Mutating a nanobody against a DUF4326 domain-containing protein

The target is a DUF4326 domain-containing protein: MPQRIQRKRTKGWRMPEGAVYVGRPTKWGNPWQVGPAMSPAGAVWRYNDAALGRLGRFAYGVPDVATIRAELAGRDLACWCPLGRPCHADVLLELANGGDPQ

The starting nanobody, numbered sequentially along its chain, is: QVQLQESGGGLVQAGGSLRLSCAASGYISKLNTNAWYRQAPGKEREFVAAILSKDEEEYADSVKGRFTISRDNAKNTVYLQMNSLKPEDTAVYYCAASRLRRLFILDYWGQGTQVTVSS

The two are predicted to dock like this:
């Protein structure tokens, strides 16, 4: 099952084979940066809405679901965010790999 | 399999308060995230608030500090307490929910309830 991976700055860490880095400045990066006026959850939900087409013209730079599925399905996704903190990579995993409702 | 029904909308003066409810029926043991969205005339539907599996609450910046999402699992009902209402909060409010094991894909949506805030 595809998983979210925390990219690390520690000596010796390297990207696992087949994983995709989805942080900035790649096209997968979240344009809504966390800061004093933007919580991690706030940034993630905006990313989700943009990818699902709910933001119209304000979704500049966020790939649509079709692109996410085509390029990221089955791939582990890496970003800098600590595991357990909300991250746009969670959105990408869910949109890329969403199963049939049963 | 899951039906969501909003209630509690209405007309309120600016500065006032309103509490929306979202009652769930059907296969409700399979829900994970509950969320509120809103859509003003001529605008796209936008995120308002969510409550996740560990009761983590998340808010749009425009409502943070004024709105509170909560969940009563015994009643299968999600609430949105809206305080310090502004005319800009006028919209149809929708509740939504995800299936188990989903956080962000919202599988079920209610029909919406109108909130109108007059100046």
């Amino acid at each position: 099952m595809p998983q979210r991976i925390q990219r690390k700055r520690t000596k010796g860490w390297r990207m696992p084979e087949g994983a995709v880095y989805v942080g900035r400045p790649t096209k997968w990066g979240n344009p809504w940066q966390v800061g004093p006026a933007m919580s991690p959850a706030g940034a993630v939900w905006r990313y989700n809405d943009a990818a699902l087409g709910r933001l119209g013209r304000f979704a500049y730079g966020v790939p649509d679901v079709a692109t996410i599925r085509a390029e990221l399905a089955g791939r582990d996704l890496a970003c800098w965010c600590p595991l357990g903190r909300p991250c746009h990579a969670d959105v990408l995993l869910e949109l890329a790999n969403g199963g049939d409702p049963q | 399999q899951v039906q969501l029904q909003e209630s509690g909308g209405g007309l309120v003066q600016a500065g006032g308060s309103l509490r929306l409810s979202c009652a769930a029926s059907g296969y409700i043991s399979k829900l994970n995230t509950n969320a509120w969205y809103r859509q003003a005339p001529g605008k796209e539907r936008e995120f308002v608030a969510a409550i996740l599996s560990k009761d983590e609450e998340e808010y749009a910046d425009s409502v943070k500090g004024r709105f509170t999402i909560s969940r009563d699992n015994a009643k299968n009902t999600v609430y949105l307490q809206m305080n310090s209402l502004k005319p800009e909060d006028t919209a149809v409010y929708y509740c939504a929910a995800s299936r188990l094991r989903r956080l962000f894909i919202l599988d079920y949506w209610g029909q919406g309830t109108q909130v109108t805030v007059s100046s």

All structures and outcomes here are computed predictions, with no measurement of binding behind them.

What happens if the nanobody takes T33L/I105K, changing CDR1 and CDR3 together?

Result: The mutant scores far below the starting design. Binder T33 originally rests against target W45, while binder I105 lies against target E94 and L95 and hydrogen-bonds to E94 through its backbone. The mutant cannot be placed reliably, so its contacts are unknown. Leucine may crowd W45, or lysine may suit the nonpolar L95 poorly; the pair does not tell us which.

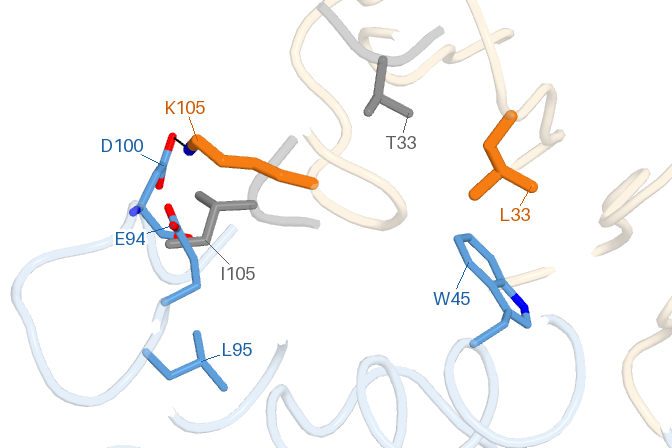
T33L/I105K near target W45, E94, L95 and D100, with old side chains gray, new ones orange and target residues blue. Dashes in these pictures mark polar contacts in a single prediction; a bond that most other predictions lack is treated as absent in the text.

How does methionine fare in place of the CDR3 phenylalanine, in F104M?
----
§ **Task directions**
Your task is to set down only the lines that run from the opening of the listing to the line with "The two are", both ends included, each unchanged.

§ **Written solution**
Mutating a nanobody against a DUF4326 domain-containing protein

The target is a DUF4326 domain-containing protein: MPQRIQRKRTKGWRMPEGAVYVGRPTKWGNPWQVGPAMSPAGAVWRYNDAALGRLGRFAYGVPDVATIRAELAGRDLACWCPLGRPCHADVLLELANGGDPQ

The starting nanobody, numbered sequentially along its chain, is: QVQLQESGGGLVQAGGSLRLSCAASGYISKLNTNAWYRQAPGKEREFVAAILSKDEEEYADSVKGRFTISRDNAKNTVYLQMNSLKPEDTAVYYCAASRLRRLFILDYWGQGTQVTVSS

The two are predicted to dock like this:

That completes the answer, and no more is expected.